I still have many more books to read. Already my overriding sense is of having had my eyes opened by these writers’ perspectives and I know for sure that an anti-racist school curriculum needs to operate on many levels. I’ll need to explore these more fully in further blog-posts but my list of things to look at would include:
- Values and attitudes to racism within the community – of parents, students and teachers. For example, can we tackle white privilege if we don’t all accept it as a reality? We need a shared sense of our common anti-racism goals. How do we frame them? What then goes into a curriculum for personal development; into our ethos-reinforcement via assemblies and general messaging?

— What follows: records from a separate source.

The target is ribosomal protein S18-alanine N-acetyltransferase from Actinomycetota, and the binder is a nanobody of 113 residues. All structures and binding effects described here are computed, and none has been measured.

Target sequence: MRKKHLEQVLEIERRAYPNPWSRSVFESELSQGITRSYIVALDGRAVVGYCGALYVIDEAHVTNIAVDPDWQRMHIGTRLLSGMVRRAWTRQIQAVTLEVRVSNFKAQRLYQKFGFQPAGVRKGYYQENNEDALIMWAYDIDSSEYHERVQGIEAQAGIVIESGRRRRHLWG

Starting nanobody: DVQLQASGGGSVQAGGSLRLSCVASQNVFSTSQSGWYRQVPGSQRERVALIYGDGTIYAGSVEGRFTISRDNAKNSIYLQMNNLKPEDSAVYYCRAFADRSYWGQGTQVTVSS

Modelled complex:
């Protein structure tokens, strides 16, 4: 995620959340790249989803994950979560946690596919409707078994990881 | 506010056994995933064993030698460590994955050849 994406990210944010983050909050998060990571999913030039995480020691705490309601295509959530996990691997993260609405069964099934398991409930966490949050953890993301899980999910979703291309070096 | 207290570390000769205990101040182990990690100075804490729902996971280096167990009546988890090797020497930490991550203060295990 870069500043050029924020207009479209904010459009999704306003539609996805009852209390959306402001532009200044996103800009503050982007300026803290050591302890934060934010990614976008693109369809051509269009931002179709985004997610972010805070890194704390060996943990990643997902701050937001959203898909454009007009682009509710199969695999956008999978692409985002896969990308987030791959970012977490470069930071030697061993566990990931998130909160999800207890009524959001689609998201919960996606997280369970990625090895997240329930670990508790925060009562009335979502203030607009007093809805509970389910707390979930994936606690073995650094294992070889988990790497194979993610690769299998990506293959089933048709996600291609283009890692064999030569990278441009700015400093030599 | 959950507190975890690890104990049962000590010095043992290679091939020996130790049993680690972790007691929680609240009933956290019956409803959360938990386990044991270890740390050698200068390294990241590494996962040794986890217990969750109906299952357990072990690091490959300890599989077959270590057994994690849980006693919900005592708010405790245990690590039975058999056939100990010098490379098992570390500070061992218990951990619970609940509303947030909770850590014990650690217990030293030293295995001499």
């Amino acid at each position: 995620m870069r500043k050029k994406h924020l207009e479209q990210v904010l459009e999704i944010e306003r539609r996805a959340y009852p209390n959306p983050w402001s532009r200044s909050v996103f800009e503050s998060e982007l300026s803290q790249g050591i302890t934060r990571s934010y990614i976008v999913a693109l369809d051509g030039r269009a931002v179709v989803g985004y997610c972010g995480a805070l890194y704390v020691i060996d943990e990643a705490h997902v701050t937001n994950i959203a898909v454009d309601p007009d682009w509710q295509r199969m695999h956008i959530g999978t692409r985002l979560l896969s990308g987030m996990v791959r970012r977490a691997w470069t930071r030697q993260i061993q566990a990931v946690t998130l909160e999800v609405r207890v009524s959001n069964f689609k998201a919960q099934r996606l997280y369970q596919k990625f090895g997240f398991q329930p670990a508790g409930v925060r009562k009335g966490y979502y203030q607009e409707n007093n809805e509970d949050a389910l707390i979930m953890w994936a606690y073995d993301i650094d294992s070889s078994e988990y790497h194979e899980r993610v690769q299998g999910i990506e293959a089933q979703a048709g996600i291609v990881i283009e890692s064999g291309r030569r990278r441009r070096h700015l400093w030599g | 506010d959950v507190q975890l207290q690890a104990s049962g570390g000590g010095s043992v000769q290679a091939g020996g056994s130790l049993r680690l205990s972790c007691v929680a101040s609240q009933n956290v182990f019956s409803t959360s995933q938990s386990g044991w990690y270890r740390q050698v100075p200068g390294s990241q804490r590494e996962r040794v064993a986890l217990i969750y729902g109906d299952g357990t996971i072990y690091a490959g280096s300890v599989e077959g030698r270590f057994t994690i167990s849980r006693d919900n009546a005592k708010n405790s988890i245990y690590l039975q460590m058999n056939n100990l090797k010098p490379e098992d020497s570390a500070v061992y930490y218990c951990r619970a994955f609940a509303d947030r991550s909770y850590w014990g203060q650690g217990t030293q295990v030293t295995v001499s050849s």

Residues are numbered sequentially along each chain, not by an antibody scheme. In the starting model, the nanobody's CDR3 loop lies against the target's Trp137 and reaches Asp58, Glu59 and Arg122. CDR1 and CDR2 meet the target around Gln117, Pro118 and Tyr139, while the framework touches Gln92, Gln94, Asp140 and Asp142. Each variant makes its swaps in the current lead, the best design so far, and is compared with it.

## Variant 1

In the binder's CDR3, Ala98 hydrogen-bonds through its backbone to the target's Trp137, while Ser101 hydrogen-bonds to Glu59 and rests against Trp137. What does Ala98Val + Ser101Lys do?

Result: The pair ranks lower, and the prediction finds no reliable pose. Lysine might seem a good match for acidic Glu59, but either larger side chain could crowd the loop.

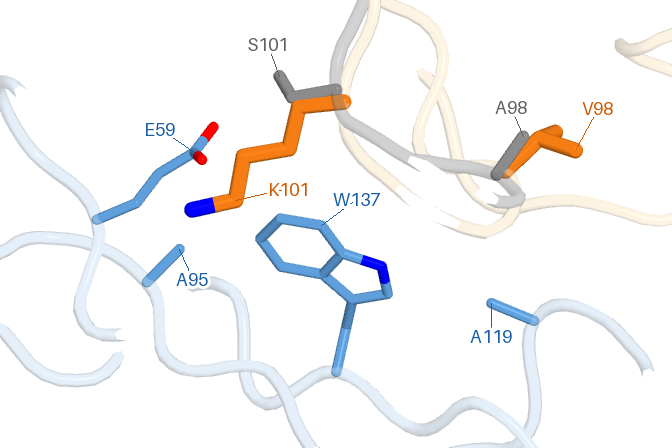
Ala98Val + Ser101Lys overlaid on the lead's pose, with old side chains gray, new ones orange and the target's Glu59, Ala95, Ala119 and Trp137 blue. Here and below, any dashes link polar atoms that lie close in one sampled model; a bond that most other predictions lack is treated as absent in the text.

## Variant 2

- The experience of BAME students and staff: There are issues around equalities in general – representation, employment, leadership roles and role-models etc – but also the day-to-day experience of being labelled and othered one way or another. (I read about a Black African heritage student who’d felt humiliated being the only black student in her GCSE history class – having the teacher and students turn to her constantly for her view about slavery. As if she had more personal insight or connection than her white peers; as if she somehow represented all black people and would necessarily want to share her personal perspective. There was a misjudgement on the teacher’s part – but probably one they were oblivious to. This needs to be explored; there are training needs — but who would be best placed to deliver it? )
- The content of the history curriculum: Surely the history of Britain includes the history of all British people. (I began to explore this here: British History; Black History: Everyone’s history.) That means a fairly wide-ranging history of migration, colonialism as well as the events that took place on British soil and/or shaped our institutions.
- Representation across the curriculum: How do we capture the diversity of perspectives in literature, art and music, for example – whilst also teaching a set of cornerstone canonical works? Are they at odds? What goes in; what goes out?
- The depth and focus of the science curriculum: I simply don’t think we do this well enough – teaching how inheritance really works (with updated ideas about genetics), teaching our wider history as a species evolving and then roaming the planet – all with a view of breaking down the racist pseudoscience that holds strong in so many quarters. I don’t even think all science teachers understand it well enough.
A lot of things to think about! Perhaps the thing overriding all of this is the need to make a plan for a process to deal with it all. A ‘first day back’ session on racism really won’t cut it. This needs a sustained process harnessing genuine expertise and wide consultation within the school community.
Making that plan would be a good place to begin. More to come…
*Backpack: A concept borrowed from Headteacher Sonia Thompson. Every child comes to school with their backpack of culture, knowledge, experience – the question is whether they ever get to share what’s in it.